=== Section Start ===
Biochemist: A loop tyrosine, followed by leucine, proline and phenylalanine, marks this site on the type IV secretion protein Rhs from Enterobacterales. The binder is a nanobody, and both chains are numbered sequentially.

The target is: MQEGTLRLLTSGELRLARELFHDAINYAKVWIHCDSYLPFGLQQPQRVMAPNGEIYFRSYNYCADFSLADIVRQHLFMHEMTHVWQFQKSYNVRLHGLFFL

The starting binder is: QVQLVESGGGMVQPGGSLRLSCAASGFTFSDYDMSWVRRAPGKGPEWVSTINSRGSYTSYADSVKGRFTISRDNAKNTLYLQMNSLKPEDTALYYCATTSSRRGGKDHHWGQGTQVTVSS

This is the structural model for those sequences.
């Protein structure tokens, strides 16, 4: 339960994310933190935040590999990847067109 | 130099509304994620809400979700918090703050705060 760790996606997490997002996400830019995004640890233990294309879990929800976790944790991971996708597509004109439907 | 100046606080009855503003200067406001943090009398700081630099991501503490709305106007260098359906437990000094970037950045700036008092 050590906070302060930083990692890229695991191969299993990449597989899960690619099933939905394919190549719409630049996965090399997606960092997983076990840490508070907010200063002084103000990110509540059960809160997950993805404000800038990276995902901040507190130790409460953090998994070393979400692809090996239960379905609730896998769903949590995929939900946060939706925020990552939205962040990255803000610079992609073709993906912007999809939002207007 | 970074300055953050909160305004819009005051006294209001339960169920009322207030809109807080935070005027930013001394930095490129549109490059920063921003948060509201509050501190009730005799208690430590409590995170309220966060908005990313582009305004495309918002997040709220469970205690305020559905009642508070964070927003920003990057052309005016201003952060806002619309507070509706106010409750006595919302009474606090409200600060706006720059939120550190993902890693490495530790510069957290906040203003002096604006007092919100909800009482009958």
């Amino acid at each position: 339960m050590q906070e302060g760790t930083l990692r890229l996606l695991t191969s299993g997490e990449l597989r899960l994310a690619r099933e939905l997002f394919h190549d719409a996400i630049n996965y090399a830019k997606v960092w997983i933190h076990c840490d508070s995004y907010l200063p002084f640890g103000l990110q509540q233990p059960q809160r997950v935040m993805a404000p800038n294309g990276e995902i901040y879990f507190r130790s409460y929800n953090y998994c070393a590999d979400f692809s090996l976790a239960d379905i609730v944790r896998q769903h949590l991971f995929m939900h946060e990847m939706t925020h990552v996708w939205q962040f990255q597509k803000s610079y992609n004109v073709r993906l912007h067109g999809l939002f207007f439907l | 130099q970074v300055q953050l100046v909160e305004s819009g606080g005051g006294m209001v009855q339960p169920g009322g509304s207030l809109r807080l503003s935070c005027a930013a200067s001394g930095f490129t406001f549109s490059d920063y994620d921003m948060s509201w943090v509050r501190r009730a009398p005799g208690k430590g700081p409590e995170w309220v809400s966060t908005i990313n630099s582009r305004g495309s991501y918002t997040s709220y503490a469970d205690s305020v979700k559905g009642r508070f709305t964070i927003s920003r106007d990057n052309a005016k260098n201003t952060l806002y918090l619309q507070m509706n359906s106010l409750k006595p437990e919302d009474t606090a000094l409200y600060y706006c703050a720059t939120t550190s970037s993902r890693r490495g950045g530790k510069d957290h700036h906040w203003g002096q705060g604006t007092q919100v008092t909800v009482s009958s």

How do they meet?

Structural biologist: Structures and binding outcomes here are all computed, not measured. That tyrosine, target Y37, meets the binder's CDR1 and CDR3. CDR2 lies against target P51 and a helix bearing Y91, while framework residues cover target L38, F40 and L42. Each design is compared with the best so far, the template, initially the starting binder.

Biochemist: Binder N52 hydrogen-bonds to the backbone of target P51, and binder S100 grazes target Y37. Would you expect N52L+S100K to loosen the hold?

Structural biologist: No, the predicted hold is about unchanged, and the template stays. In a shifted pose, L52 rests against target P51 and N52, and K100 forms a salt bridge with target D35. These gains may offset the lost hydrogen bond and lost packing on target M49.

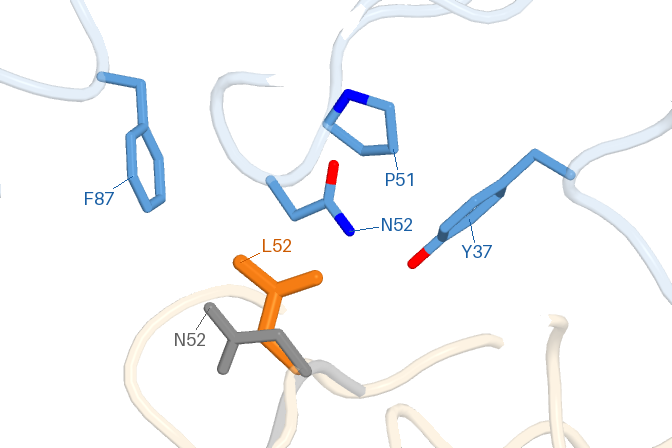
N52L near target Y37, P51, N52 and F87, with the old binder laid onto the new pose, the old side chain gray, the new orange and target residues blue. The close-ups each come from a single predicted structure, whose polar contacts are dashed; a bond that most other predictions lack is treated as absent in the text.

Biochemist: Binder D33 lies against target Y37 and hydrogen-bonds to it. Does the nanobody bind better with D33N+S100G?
=== Section End ===
**TO DO:** Filter the records above for lines with "nanobody".

**TASK ANSWER:**
Biochemist: A loop tyrosine, followed by leucine, proline and phenylalanine, marks this site on the type IV secretion protein Rhs from Enterobacterales. The binder is a nanobody, and both chains are numbered sequentially.
Biochemist: Binder D33 lies against target Y37 and hydrogen-bonds to it. Does the nanobody bind better with D33N+S100G?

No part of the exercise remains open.